Search the records below for "RelE" and copy every line it turns up in.

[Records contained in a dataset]
>>>>

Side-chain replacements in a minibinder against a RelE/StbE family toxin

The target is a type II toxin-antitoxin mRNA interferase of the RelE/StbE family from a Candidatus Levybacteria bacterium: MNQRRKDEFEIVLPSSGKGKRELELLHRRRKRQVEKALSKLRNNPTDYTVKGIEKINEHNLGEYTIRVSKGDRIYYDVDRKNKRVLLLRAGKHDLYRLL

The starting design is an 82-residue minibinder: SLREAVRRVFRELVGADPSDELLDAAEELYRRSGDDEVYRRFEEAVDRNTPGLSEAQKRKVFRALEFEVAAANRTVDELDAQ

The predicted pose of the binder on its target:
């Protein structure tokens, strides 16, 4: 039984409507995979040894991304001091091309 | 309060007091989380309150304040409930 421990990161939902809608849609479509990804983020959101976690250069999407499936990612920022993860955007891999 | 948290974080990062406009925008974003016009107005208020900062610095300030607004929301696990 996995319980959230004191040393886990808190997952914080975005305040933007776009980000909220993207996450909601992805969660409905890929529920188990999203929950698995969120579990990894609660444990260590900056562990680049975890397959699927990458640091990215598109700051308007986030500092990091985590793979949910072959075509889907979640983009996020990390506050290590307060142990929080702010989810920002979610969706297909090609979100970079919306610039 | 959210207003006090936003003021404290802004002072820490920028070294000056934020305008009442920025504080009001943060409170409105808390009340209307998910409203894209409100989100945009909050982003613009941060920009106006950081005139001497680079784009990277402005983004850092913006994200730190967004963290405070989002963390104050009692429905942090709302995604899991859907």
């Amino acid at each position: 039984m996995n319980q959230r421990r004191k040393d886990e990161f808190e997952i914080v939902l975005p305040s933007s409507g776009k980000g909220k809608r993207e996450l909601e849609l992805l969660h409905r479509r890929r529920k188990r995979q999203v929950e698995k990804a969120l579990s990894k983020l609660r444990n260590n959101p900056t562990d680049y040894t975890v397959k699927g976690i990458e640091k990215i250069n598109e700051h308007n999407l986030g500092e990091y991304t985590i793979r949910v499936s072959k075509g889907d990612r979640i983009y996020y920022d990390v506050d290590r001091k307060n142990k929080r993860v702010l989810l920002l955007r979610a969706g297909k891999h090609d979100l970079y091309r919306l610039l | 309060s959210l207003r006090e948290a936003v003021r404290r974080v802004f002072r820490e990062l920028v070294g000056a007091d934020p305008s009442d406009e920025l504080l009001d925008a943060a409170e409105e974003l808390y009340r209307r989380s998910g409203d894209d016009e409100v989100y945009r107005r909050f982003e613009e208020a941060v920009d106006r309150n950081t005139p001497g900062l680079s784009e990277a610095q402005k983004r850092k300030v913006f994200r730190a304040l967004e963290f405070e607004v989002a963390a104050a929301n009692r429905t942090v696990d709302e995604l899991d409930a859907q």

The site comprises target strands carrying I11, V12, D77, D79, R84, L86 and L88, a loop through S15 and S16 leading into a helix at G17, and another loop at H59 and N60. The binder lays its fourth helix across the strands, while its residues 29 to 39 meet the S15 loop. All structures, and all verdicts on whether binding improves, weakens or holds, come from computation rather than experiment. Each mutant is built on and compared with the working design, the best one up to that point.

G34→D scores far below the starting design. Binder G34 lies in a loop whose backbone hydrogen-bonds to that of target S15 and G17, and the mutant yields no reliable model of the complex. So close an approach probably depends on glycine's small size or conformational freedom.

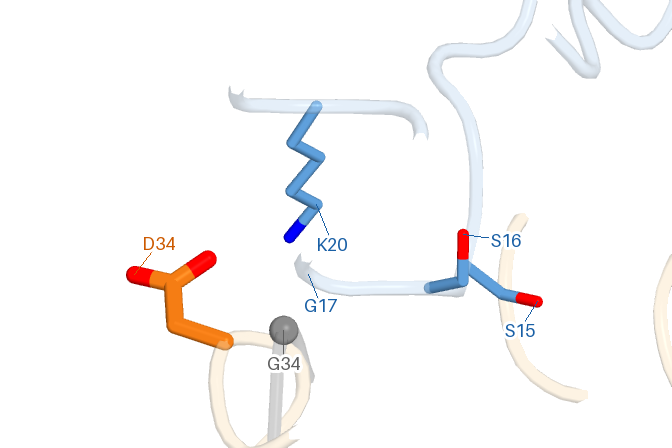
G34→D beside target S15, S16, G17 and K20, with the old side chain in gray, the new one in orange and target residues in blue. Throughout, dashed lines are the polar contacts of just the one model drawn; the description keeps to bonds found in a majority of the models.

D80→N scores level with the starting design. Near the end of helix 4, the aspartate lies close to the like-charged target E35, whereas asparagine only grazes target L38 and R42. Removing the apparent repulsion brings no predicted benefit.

<<<<

▶ [EXERCISE RESPONSE]
Side-chain replacements in a minibinder against a RelE/StbE family toxin
The target is a type II toxin-antitoxin mRNA interferase of the RelE/StbE family from a Candidatus Levybacteria bacterium: MNQRRKDEFEIVLPSSGKGKRELELLHRRRKRQVEKALSKLRNNPTDYTVKGIEKINEHNLGEYTIRVSKGDRIYYDVDRKNKRVLLLRAGKHDLYRLL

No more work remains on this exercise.